The Russian military intervention in Syria prevented the fall of the regime and the capital Damascus. The Russians know very well that the rules of the game will not allow the clock turn back, so, they are trying to reach a political solution in Geneva and Astana. There is no doubt that there are great complications in the Syrian scene, but reaching a political solution is not out of reach, and the Russian-American agreement, if happened, will put the train on its track.
* How do you describe your relations with Saudi Arabia, and its position from Syria?
– Our relations with Saudi Arabia is like one between brothers. It was never other than that one day, and this is what is imposed by the objective and historical conditions between us and the kingdom. What brings us together is what brings together family members.

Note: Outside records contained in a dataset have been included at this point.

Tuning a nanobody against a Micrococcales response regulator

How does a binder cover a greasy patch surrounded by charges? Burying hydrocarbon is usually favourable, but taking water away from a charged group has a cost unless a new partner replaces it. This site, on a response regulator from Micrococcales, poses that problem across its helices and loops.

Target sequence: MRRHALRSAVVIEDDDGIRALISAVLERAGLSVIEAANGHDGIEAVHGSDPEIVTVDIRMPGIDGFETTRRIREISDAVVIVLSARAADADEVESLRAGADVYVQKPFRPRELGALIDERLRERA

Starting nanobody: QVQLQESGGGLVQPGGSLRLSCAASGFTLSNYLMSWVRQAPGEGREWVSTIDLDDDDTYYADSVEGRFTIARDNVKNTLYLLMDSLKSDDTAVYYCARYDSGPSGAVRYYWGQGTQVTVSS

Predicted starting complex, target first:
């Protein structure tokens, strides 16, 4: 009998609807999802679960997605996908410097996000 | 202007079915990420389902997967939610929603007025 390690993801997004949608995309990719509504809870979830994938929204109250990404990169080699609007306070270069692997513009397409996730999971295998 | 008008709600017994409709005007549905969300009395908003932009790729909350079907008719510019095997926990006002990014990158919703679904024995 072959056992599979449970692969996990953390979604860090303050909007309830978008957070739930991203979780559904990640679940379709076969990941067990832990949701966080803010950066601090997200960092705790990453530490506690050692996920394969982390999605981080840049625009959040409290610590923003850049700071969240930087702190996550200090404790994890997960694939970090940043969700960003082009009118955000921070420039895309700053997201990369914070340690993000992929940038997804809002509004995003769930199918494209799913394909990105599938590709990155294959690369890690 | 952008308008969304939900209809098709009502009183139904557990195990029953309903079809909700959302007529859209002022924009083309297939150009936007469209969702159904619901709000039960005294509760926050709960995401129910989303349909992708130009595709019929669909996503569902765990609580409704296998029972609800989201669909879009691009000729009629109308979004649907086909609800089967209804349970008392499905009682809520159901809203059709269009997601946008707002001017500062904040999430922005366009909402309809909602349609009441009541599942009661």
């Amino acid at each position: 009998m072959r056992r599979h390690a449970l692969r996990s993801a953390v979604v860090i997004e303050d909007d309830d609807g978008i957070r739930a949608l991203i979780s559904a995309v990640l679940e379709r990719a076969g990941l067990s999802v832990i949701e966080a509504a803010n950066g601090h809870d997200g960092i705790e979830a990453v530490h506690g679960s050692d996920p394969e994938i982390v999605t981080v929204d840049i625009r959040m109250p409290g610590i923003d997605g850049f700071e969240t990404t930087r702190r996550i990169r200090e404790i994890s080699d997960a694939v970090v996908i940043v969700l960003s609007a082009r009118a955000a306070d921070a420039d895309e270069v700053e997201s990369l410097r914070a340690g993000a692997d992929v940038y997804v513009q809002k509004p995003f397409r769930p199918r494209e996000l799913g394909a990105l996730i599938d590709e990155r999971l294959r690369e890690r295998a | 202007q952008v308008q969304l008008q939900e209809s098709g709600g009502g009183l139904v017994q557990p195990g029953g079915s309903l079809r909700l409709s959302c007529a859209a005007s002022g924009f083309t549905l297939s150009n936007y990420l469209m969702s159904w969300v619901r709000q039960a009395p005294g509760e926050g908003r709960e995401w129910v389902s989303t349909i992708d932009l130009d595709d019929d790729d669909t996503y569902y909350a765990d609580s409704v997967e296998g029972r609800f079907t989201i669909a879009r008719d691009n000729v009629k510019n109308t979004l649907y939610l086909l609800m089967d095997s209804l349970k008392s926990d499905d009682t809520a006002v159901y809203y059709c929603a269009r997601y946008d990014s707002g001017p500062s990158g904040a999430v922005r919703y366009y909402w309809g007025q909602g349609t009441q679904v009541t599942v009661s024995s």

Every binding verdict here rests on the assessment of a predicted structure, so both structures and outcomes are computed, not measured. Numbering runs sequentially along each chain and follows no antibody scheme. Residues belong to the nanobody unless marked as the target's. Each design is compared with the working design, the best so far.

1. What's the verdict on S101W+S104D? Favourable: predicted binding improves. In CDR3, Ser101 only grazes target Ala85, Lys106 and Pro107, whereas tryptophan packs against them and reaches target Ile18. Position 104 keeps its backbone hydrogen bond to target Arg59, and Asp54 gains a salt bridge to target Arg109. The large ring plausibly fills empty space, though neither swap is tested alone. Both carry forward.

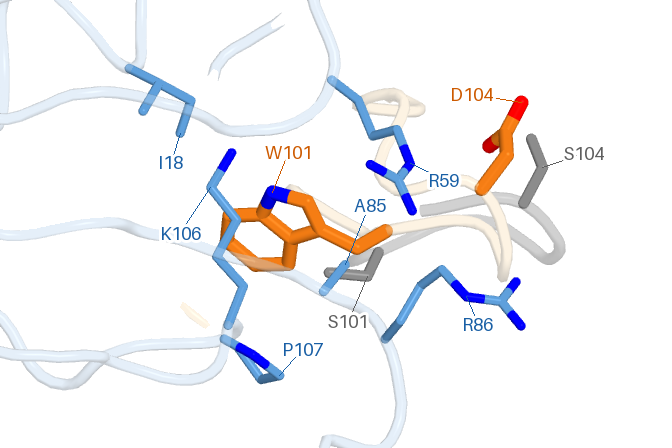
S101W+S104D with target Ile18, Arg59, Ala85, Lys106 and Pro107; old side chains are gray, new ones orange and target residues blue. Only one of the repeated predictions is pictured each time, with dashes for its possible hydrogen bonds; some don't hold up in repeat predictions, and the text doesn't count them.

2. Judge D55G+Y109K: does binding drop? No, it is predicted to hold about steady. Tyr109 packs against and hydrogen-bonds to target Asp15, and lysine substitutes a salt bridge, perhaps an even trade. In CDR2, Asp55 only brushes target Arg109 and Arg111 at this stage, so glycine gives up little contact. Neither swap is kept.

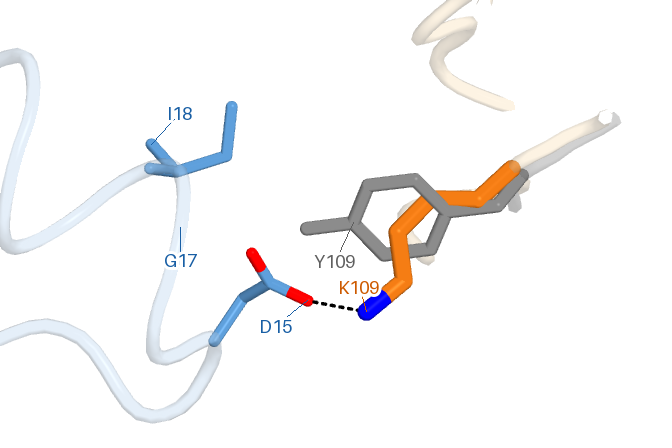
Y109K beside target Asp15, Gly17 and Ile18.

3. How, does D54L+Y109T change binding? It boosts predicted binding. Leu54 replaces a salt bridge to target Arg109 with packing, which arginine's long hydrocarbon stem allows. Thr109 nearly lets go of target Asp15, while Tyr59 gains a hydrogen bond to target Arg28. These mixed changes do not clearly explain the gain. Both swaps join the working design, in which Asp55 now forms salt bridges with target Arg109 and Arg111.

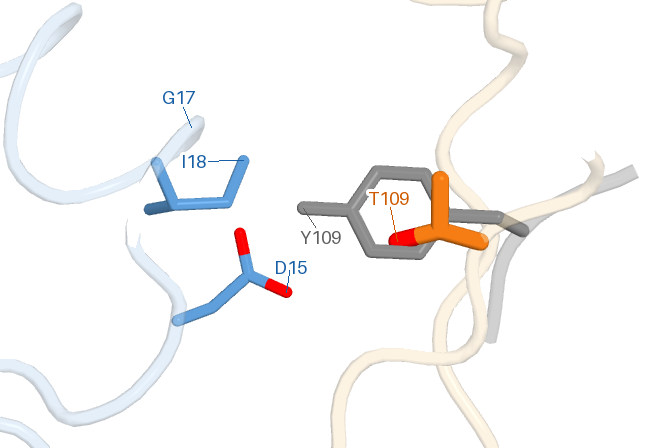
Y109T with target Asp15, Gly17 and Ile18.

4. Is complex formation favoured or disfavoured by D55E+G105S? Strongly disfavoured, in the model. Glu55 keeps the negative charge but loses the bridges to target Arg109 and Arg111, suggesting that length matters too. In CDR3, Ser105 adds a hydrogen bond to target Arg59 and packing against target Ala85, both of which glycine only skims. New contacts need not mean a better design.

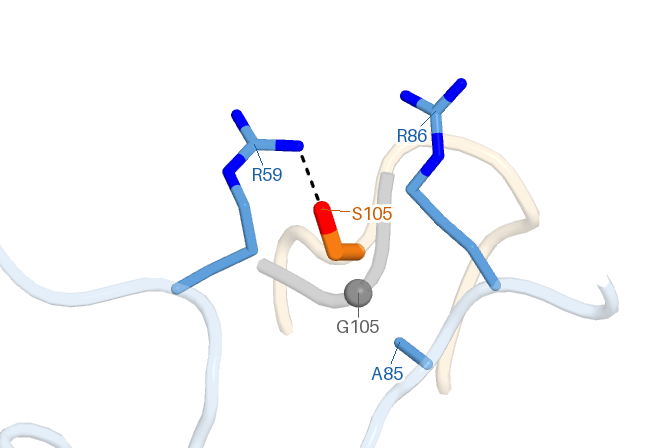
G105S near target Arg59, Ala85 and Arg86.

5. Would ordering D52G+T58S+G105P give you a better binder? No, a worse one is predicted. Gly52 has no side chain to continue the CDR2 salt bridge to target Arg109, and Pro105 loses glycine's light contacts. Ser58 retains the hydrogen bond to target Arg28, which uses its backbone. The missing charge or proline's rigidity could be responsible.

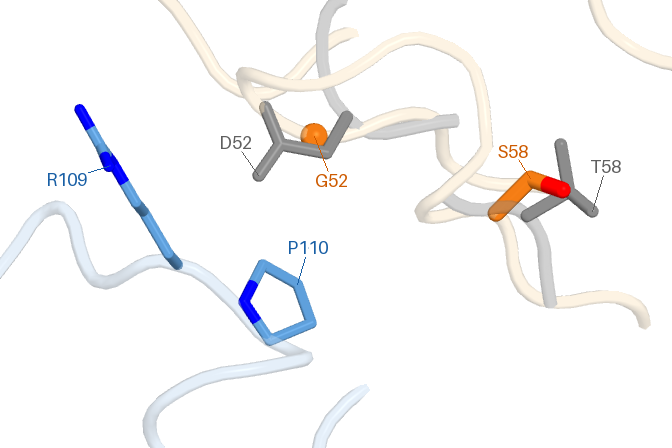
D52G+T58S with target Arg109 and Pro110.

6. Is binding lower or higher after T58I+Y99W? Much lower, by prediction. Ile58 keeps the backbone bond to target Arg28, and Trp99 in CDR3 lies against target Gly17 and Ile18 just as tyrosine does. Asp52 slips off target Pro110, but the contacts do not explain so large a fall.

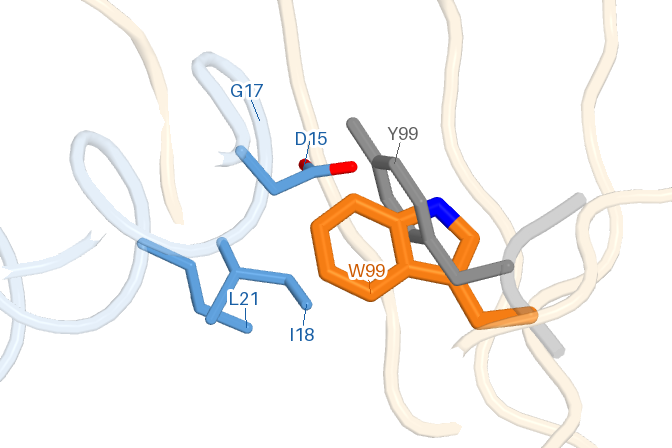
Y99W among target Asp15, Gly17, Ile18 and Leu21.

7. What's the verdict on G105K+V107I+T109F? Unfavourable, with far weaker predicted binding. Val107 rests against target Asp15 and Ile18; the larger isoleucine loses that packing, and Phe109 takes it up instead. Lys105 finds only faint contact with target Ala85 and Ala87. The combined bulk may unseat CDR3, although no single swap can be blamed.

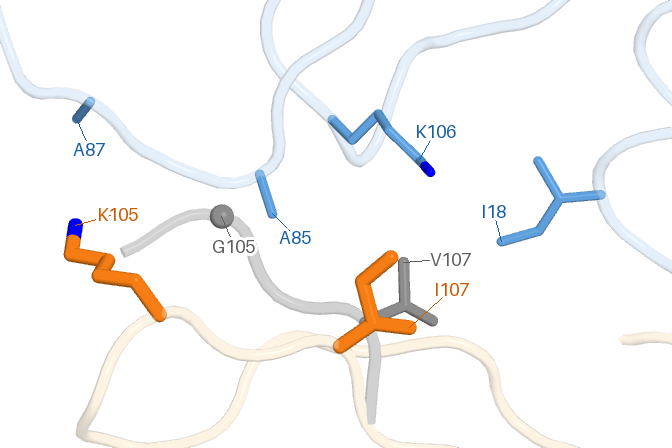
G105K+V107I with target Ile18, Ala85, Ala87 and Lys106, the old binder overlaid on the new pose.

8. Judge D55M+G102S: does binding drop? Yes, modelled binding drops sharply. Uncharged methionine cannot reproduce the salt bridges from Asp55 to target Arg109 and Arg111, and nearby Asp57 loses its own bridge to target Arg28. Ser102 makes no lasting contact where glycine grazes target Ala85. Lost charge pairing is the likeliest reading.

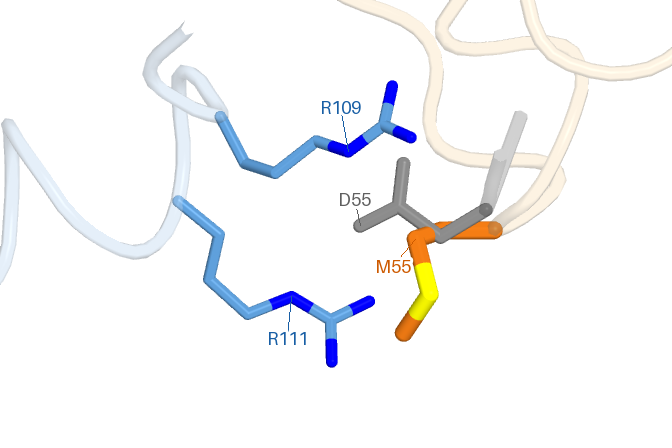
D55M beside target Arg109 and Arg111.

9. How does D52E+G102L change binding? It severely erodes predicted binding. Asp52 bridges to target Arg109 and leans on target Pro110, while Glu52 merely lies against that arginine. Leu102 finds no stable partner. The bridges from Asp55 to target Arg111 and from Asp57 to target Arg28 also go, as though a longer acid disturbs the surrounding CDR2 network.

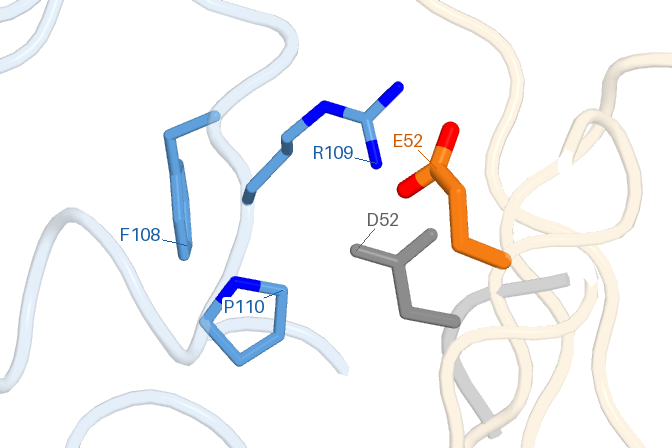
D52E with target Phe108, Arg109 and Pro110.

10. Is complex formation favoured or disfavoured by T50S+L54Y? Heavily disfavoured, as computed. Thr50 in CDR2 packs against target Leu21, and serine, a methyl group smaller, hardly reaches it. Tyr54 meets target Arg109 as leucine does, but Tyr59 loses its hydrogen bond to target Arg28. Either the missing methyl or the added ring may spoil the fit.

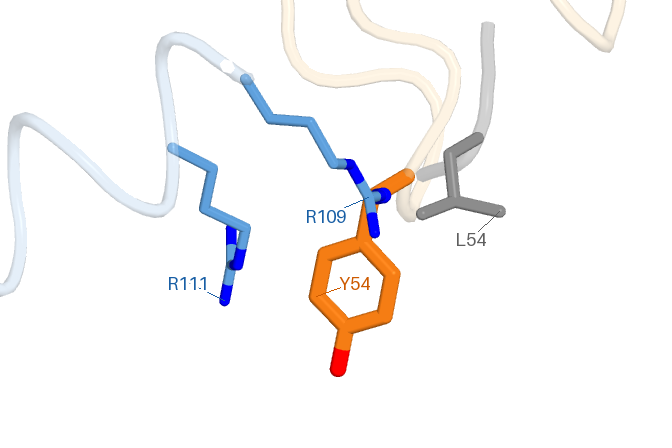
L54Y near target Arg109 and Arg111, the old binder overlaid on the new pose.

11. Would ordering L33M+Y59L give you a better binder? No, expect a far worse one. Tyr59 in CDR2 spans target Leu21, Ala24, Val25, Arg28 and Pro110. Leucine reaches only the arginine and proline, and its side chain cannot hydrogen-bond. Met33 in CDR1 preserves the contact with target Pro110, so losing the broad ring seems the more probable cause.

That was the geographical and social side. As for the political one, our historical dimension is Arab, and we share the same base our brothers in the Arab coalition adopt, and they are Saudi Arabia, Egypt, and United Arab Emirates. Since founding “Tomorrow’s Movement”, we agreed to that ending the political impasse in Syria will be achieved through returning to an Arab reference, represented by the political leaders of these countries, especially the Custodian of the Two Holy Mosques King Salman bin AbdulAziz, President Abdul Fattah Al-Sissi, Crown Prince of Dubai Sheikh Mohammed, and Prince Mohammed bin Salman of Saudi Arabia. I hereby congratulate the Saudi crown prince for being chosen to this position, expecting all good from him to the kingdom and the region.
* What do you expect from the Arab position?
– We are betting on a Syrian national project that relies on alliance with an active, strong, and objective Arab axis, seeks only the benefit of Syria and the region in general. Past experiences showed us that we can’t reach a political solution in Syria unless there are guarantees from such Arab axis, for they are our partners in history and the future.